[Stored data]
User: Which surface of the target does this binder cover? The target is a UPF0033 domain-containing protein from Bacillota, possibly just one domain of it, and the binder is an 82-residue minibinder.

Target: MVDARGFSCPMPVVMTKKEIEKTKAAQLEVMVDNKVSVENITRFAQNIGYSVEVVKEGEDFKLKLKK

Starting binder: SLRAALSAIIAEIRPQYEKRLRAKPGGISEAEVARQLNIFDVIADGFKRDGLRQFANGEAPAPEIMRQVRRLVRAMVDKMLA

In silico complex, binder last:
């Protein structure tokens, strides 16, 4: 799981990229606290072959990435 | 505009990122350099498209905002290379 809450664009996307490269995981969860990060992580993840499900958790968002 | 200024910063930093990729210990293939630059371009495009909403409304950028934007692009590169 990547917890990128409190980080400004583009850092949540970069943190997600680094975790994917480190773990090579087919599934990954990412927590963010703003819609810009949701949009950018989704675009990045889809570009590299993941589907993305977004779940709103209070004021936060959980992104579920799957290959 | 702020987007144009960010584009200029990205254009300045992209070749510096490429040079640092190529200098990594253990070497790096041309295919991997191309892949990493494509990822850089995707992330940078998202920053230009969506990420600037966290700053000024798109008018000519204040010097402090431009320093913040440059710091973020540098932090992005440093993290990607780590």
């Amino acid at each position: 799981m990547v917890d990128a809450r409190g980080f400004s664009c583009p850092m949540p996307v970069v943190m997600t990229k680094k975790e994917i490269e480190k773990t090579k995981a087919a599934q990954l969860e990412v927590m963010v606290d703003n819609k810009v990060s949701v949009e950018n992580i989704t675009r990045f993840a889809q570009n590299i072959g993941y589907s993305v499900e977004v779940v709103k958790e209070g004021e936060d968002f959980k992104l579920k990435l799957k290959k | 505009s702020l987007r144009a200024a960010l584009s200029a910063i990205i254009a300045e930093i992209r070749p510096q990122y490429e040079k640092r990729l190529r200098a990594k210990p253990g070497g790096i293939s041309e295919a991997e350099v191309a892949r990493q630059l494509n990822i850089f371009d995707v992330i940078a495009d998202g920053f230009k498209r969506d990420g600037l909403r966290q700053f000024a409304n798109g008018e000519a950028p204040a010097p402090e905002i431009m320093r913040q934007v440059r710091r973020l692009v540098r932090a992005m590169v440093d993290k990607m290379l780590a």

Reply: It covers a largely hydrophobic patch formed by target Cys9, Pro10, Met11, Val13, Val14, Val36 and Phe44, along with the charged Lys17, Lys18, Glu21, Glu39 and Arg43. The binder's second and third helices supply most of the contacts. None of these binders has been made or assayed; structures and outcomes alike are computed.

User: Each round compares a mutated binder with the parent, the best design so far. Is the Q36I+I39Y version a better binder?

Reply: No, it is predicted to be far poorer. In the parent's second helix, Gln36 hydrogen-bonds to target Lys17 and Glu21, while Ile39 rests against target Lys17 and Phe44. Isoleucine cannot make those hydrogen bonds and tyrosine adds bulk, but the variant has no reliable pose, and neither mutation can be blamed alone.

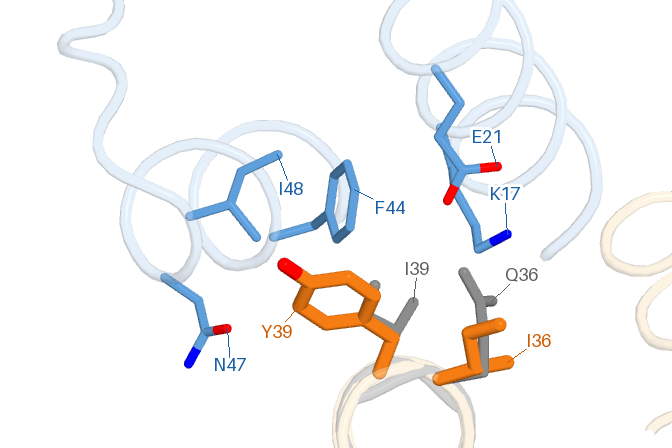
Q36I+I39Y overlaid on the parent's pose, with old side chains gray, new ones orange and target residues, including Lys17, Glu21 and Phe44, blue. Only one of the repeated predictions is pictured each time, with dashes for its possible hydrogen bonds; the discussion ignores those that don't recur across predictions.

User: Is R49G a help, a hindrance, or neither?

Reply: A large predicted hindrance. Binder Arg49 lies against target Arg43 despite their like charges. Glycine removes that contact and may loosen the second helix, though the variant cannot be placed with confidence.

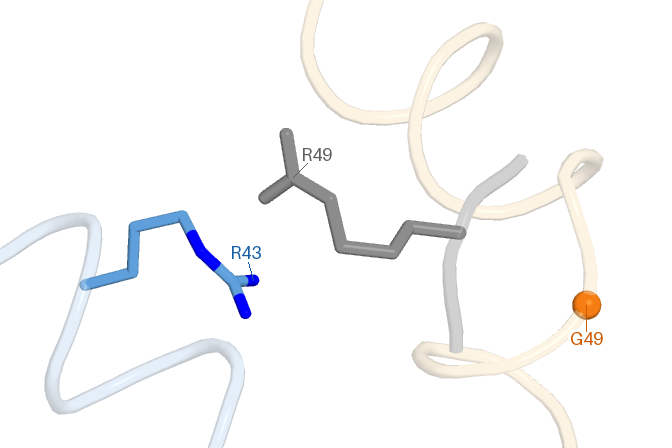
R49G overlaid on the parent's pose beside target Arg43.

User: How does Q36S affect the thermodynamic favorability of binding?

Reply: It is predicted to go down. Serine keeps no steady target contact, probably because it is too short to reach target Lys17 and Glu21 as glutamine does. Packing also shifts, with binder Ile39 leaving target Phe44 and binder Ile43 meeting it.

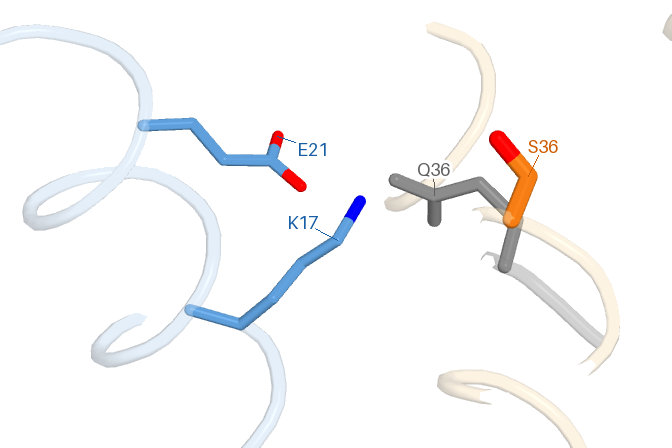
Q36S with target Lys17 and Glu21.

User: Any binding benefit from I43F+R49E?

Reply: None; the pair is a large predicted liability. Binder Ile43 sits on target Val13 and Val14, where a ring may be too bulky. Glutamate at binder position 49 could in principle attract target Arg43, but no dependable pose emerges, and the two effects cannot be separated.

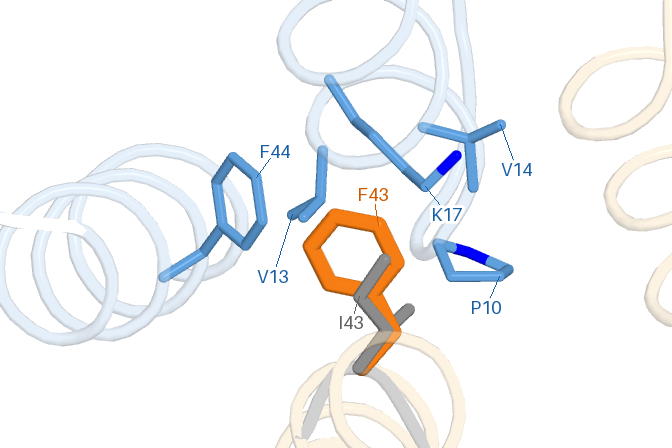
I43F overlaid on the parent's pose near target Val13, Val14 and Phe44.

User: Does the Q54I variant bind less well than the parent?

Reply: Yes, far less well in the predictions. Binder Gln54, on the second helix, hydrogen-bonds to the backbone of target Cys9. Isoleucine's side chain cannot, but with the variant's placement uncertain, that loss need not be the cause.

*TASK*
Count the lines above in which the string "Isoleucine" occurs. Give that number and nothing else.

*ANSWER BOX*
2